**TASK PROMPT**
Write out again, exactly, the lines of the listing below from the first one through the one that contains "Starting minibinder, 64", and no other lines.

======== DATA EXTRACTS

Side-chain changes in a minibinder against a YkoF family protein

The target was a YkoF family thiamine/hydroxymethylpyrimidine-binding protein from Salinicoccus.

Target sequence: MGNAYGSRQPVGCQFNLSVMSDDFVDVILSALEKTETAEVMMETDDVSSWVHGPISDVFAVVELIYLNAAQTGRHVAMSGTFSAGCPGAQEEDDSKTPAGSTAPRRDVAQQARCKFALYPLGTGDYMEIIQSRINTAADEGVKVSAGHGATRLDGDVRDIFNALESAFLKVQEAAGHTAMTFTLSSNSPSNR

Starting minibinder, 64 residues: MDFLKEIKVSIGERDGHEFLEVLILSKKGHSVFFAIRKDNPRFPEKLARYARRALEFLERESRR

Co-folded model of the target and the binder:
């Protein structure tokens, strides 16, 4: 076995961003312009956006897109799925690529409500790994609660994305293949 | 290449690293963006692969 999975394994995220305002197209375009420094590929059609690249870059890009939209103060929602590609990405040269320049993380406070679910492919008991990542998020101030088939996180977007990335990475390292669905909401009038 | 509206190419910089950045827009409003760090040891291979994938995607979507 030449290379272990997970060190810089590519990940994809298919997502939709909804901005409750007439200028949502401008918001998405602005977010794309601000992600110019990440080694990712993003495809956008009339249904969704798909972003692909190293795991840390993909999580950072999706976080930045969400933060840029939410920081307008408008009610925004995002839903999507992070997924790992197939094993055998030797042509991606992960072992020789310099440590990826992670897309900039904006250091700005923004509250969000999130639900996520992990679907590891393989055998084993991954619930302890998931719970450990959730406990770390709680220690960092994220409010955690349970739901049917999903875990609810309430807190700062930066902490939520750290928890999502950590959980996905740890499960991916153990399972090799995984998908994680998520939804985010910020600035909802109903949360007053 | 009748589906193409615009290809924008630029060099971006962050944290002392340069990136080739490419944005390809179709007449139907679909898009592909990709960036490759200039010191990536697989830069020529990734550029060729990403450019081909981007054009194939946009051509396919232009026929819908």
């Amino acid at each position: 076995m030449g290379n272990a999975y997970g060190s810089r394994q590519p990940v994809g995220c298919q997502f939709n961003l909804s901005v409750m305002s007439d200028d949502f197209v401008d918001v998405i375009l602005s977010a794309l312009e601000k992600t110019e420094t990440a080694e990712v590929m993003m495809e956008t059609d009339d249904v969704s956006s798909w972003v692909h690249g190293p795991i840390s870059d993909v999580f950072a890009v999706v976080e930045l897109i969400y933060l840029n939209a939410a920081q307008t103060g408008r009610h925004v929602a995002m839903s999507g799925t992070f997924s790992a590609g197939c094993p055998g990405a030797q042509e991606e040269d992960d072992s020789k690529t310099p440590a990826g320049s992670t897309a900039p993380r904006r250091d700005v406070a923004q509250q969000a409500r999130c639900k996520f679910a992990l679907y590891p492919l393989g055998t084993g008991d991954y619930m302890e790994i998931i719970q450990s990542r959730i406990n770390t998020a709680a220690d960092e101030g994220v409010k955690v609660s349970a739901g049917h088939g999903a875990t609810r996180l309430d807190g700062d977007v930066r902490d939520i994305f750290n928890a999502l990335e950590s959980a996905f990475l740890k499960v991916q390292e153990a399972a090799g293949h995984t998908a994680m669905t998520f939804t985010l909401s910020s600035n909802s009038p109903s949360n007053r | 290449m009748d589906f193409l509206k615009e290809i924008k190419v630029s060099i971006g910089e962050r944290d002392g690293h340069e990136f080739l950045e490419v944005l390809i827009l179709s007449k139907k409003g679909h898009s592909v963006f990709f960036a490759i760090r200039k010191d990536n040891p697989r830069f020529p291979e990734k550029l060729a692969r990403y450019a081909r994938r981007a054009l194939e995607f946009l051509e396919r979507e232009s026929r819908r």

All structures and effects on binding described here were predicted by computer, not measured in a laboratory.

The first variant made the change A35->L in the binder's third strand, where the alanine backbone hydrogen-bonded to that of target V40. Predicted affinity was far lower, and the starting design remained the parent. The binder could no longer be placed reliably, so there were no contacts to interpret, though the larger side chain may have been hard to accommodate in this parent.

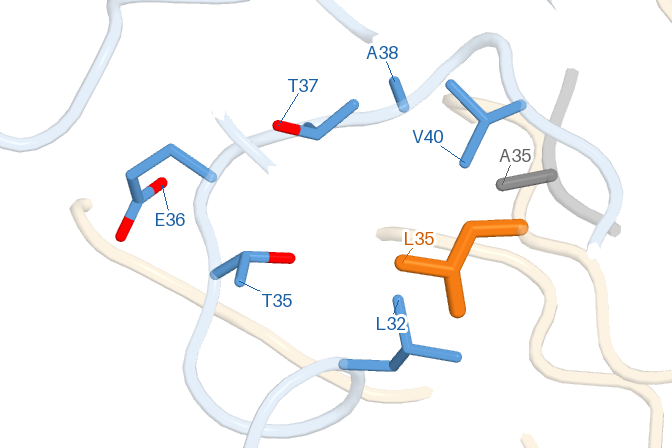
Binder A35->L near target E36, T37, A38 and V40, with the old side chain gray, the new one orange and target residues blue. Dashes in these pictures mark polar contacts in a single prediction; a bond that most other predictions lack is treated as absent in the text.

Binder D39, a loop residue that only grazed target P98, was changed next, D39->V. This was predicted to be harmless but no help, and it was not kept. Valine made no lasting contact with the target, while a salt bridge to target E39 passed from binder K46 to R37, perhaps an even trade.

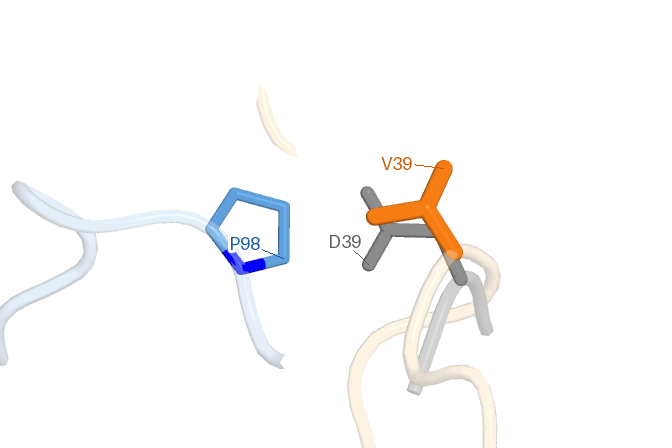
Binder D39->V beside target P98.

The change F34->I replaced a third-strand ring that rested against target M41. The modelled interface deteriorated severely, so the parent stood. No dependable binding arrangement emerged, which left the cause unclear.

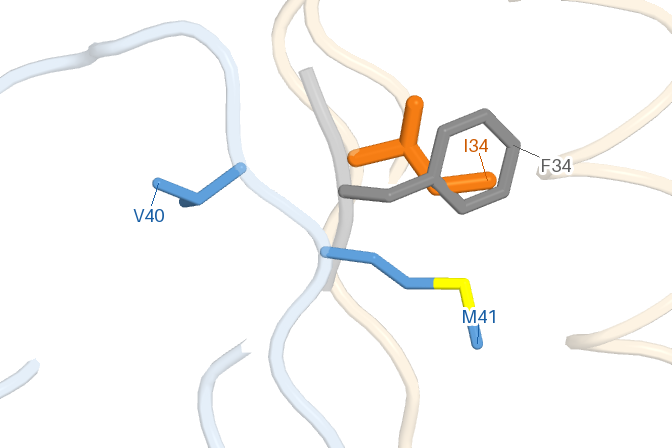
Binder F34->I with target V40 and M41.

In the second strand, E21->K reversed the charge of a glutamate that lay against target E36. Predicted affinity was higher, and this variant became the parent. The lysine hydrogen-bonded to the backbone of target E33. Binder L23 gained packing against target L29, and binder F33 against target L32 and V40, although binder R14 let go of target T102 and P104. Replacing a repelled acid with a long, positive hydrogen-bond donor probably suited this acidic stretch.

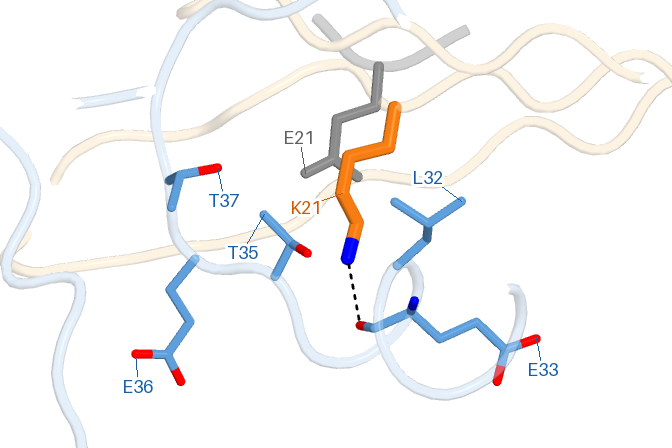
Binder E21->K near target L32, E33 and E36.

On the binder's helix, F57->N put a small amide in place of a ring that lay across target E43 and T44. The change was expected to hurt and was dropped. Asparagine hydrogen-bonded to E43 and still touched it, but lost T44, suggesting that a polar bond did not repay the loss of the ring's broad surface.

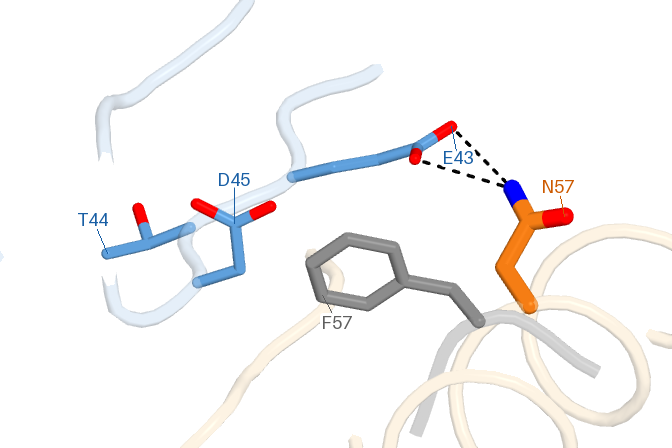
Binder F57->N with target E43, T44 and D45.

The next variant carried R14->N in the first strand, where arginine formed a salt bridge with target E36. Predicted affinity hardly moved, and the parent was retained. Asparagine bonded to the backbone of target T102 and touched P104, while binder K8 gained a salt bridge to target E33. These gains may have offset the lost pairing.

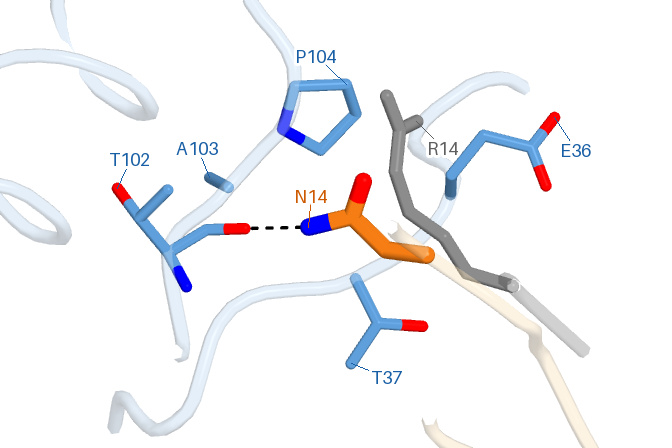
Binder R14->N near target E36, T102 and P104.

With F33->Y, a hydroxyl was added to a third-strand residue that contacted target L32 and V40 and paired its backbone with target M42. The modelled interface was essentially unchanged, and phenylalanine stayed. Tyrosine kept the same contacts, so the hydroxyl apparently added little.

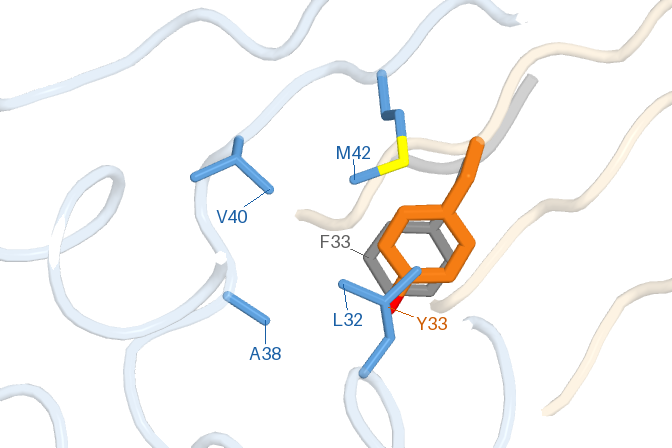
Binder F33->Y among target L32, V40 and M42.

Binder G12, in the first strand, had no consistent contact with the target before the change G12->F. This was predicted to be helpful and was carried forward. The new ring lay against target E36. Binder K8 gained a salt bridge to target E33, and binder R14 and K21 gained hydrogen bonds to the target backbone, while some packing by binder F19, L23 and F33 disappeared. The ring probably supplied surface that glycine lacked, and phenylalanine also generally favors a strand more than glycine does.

================

**EXERCISE RESULT**
Side-chain changes in a minibinder against a YkoF family protein

The target was a YkoF family thiamine/hydroxymethylpyrimidine-binding protein from Salinicoccus.

Target sequence: MGNAYGSRQPVGCQFNLSVMSDDFVDVILSALEKTETAEVMMETDDVSSWVHGPISDVFAVVELIYLNAAQTGRHVAMSGTFSAGCPGAQEEDDSKTPAGSTAPRRDVAQQARCKFALYPLGTGDYMEIIQSRINTAADEGVKVSAGHGATRLDGDVRDIFNALESAFLKVQEAAGHTAMTFTLSSNSPSNR

Starting minibinder, 64 residues: MDFLKEIKVSIGERDGHEFLEVLILSKKGHSVFFAIRKDNPRFPEKLARYARRALEFLERESRR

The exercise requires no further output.